ENSMAP: Molecular and Functional Mapping of the Enteric Nervous System
Southard-Smith, E Michelle   
Vanderbilt University Medical Center, Nashville, TN, United States

Gastrointestinal (GI) motility and defecation are absolute prerequisites for nutrient absorption, fecal elimination and overall health. Normal GI motility, vascular perfusion, and intestinal inflammation are coordinated by vast numbers of neurons that reside within ganglia of the enteric nervous system (ENS) intrinsic to the gut wall. While recent work has identified diverse genes that direct the initial development of progenitor cells that give rise to enteric neurons in the wall of the intestine, we know very little about the genes that are expressed in adult enteric neurons. Consequently we are unable to determine whether efforts to generate enteric neurons produce the normal complement of cell types. Moreover we do not fully understand how distinct types of neurons contribute to overall coordination of intestinal motility because the use of common immunohistochemical markers alone does not distinguish functionally distinct subtypes. As a result, our abilities to target and functionally manipulate specific types of neurons in the gut are extremely limited. To surpass these limitations, our application proposes to develop a comprehensive, single cell transcriptome map of adult enteric neurons in normal mice in parallel with deep sequencing of enteric ganglia from distinct regions of human intestine so that a global gene expression atlas of human enteric ganglia is obtained.

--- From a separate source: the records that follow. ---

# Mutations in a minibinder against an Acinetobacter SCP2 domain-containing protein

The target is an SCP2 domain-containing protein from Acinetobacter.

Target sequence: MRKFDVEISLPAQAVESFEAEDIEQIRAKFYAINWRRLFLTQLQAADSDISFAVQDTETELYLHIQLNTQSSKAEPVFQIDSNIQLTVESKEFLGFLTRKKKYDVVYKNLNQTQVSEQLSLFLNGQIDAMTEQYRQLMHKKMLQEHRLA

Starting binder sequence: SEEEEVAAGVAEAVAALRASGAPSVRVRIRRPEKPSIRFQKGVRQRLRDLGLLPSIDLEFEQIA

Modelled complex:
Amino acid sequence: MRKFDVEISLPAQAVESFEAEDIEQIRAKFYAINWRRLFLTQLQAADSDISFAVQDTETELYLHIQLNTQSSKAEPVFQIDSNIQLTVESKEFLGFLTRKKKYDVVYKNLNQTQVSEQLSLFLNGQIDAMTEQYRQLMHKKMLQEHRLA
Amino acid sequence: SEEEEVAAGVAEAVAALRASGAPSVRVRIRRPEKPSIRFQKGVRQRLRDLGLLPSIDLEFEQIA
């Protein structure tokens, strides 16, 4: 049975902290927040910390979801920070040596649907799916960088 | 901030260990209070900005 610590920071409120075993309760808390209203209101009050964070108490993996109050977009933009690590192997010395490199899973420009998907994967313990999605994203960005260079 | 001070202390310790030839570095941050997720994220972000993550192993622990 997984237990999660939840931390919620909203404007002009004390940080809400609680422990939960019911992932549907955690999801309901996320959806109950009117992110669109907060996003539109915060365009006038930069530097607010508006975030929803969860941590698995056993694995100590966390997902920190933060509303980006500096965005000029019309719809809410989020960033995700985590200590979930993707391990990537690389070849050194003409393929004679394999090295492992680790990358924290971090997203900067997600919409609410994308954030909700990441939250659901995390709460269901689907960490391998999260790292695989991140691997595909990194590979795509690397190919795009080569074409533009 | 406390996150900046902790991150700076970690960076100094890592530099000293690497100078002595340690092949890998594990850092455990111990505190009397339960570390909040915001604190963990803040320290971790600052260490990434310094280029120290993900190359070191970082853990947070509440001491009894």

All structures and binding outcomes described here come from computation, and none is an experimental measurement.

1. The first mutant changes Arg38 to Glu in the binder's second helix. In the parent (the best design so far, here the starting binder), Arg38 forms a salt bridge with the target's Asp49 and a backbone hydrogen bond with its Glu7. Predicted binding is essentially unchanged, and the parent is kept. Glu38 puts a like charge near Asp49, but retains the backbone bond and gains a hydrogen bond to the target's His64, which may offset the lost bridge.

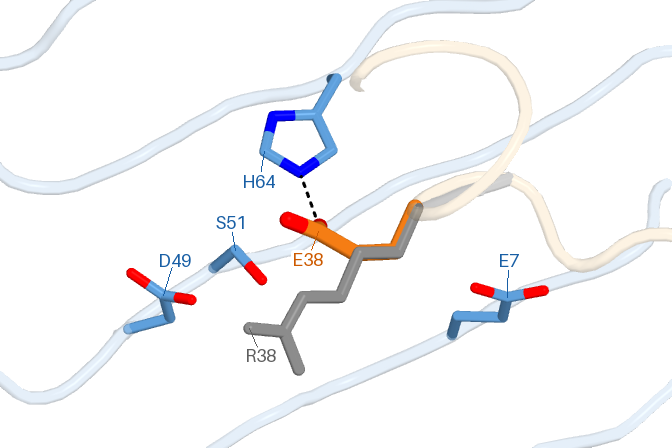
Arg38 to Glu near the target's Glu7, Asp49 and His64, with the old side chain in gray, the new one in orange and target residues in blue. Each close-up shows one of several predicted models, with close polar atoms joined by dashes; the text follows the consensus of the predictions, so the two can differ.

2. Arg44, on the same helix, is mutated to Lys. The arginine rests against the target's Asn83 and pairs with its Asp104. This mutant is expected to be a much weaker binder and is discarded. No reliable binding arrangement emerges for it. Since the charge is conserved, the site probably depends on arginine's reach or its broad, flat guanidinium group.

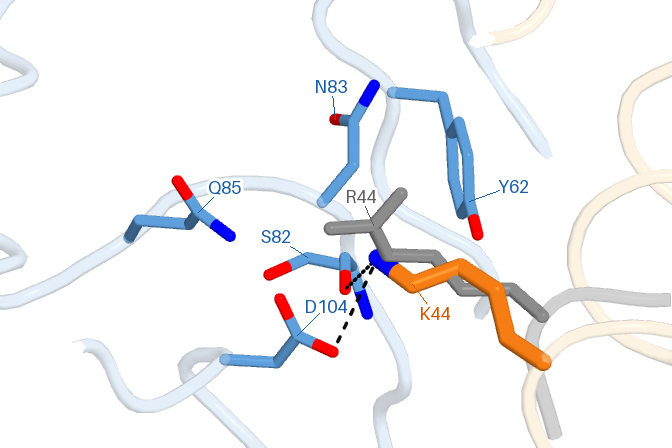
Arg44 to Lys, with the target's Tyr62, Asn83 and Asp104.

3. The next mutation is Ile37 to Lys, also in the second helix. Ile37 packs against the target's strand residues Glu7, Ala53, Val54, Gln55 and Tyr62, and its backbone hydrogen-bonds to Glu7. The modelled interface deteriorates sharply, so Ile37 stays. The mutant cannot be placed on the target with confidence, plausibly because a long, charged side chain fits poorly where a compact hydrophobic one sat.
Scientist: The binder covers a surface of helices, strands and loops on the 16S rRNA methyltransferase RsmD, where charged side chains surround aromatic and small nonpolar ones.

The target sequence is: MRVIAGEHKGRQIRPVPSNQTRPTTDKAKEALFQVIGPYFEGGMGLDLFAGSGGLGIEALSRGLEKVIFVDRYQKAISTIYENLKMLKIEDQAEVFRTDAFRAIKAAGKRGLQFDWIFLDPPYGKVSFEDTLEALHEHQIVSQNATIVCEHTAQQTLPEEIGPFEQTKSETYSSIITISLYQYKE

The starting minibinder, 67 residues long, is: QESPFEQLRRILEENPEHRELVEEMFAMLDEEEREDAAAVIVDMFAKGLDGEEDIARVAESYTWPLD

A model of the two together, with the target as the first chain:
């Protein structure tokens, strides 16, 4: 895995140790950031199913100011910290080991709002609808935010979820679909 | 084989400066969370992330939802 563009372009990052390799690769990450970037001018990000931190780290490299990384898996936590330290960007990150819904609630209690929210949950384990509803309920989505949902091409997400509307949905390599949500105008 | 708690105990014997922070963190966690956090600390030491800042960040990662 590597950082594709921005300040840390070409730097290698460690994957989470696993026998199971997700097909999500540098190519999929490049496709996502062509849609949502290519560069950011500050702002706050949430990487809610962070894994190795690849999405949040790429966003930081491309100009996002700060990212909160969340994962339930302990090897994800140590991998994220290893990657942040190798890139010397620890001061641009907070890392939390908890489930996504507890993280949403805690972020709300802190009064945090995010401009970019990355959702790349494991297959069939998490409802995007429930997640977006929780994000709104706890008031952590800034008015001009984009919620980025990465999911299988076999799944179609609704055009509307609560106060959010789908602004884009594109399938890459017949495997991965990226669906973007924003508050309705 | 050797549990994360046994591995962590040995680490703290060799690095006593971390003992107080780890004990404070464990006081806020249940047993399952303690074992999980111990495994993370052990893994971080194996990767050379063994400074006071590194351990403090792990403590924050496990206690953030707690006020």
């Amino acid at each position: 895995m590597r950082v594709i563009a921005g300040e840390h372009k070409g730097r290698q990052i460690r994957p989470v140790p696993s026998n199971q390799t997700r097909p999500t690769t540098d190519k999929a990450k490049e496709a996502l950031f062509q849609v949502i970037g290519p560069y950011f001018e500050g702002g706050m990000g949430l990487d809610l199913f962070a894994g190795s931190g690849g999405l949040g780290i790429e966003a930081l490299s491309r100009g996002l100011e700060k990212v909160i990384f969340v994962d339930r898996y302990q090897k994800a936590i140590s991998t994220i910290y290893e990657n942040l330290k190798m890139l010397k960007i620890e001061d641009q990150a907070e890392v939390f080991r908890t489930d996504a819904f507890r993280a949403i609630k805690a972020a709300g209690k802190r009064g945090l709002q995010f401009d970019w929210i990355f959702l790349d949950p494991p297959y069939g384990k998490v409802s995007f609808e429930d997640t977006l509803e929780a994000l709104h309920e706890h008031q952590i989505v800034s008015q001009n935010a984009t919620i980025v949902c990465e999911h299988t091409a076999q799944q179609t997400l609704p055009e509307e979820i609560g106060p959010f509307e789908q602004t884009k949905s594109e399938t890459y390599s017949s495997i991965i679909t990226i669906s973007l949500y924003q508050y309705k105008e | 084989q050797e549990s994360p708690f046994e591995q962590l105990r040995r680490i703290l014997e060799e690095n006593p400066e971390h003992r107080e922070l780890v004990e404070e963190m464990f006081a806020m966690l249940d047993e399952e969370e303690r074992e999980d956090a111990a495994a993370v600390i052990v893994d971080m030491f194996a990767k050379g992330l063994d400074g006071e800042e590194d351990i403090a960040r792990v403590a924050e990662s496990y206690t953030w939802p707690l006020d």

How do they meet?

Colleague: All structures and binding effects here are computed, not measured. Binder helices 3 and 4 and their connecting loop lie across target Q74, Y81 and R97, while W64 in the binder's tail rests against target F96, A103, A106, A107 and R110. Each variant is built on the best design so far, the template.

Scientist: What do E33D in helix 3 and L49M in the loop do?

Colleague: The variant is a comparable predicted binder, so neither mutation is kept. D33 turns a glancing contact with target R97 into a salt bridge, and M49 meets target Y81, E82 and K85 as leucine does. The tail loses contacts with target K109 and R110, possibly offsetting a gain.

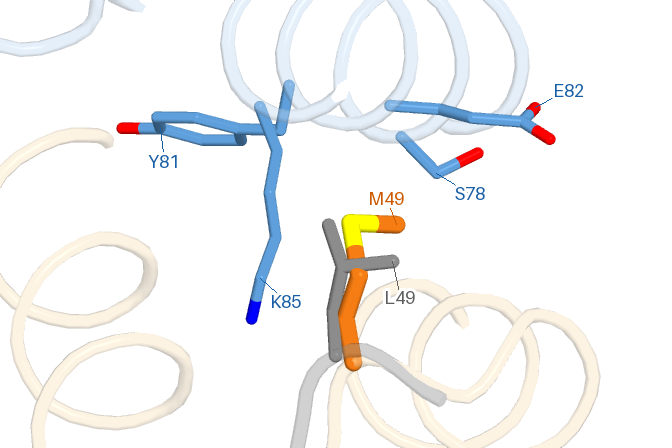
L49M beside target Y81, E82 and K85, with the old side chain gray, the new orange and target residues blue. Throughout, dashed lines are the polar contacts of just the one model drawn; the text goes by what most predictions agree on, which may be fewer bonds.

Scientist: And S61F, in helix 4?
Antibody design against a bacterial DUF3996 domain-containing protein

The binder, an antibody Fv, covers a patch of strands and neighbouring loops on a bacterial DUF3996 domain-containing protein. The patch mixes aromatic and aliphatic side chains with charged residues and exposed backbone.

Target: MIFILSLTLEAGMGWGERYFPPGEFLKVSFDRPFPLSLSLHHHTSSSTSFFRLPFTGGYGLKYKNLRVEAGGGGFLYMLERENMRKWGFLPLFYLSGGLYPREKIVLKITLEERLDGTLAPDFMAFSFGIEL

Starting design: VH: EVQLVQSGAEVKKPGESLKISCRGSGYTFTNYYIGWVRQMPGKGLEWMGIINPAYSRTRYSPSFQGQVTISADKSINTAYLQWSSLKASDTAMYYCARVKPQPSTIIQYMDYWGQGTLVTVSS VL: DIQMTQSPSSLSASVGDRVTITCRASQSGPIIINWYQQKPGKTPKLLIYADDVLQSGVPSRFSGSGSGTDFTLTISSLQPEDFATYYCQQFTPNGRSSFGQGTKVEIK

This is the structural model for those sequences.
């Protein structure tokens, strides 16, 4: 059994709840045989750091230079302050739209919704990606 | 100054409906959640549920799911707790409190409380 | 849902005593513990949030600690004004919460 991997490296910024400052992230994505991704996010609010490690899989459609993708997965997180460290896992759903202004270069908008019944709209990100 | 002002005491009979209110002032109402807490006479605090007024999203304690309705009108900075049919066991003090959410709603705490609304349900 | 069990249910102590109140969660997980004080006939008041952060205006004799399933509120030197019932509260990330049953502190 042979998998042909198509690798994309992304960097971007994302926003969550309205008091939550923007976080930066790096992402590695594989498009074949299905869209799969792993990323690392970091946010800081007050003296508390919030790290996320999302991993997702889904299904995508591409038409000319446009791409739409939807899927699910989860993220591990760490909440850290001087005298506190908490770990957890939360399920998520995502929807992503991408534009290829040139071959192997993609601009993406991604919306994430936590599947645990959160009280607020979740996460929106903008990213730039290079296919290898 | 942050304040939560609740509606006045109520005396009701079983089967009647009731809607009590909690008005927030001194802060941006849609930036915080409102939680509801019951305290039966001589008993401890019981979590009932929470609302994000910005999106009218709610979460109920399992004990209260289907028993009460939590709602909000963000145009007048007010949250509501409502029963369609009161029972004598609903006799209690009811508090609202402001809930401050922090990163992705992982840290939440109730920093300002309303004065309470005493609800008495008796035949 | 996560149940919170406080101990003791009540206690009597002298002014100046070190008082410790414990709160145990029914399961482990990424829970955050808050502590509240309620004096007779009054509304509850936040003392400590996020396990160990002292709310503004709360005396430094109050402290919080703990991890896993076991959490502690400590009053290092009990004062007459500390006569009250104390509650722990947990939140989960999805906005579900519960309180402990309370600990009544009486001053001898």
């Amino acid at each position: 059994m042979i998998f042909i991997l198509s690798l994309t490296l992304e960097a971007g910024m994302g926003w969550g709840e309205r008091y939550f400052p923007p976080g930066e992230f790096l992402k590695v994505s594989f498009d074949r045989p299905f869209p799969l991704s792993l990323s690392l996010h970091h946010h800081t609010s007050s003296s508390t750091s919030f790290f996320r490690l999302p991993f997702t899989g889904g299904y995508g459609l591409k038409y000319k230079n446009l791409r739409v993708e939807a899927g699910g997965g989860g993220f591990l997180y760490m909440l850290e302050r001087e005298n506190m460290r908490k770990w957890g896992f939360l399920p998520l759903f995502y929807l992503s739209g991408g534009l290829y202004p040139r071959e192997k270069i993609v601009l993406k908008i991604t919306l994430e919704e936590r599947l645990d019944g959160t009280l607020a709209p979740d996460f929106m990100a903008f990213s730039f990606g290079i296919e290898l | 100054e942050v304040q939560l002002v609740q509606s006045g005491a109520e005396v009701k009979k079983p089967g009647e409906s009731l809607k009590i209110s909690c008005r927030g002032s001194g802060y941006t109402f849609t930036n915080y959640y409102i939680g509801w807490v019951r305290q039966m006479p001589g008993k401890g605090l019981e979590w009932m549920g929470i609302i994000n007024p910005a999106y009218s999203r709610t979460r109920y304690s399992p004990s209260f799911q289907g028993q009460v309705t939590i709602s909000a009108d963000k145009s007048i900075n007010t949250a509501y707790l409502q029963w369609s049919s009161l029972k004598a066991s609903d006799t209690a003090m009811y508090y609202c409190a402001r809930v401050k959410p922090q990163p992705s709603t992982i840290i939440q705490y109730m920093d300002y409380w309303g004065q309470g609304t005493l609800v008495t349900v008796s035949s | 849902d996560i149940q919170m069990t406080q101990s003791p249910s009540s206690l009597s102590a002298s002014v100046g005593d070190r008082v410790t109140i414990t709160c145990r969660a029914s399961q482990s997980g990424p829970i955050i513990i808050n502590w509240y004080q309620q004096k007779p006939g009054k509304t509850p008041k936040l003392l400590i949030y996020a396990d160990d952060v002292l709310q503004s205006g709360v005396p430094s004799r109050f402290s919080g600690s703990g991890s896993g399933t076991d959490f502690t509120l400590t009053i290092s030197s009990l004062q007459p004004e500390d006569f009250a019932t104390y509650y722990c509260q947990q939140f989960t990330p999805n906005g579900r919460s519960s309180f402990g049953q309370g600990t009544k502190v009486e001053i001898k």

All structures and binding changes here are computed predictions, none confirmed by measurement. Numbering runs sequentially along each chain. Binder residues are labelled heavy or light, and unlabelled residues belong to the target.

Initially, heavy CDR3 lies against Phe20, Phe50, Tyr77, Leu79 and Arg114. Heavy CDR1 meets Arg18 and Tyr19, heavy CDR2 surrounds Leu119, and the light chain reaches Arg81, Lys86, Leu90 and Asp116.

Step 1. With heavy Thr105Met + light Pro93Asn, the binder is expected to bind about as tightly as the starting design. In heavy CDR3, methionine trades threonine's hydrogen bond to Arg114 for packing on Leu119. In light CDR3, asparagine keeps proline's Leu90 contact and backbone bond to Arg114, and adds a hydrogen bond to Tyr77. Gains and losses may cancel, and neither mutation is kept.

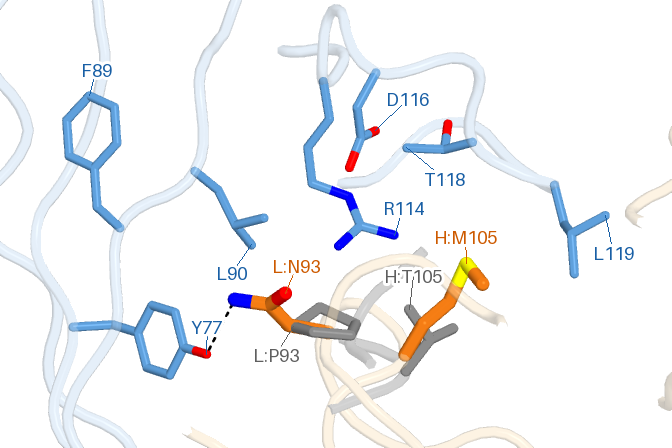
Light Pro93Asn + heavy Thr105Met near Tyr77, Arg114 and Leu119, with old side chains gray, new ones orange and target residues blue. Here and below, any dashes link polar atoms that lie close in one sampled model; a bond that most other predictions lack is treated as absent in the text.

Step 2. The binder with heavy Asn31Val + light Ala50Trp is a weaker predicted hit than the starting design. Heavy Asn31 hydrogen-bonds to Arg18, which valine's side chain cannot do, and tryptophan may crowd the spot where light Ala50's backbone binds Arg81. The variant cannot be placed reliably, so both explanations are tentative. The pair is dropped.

To capture mouse enteric neurons for single cell RNA-Seq we will use a fluorescent transgenic mouse line that we developed for live-cell imaging of enteric neurons. Human enteric ganglia will be collected by laser capture microdissection from adult surgical remnants. Comparison of enteric neuron expression profiles between mouse and human data sets will identify conserved genes that mark distinct neuronal subtypes. To set the stage for relating specific neuronal subtypes in the mouse to GI motility we will concurrently quantify intestinal transit and motility patterns across inbred strains of mice using novel ex vivo motility imaging methods. The resulting atlas of molecular fingerprints for enteric neurons in combination with high resolution motility patterns will provide essential information needed to begin targeted, functional manipulation of GI motility in distinct regions of the intestine.

Public Health Relevance

To develop pharmaceuticals and electrode arrays for manipulation of gastrointestinal motility, we need to know all the genes expressed by neurons in the adult enteric nervous system and be able to relate changes in types of neurons to altered intestinal contractility. The proposed work will use the latest revolutionary sequencing technology to catalog genes expressed by enteric neurons of mice and man for comparison to variability in intestinal motility among strains of mice that are genetically distinct. This information is crucial so that scientists can relate different types of neurons to distinct patterns of intestinal contractility and begin to specifically manipulate discrete cell types and thus modulate intestinal function.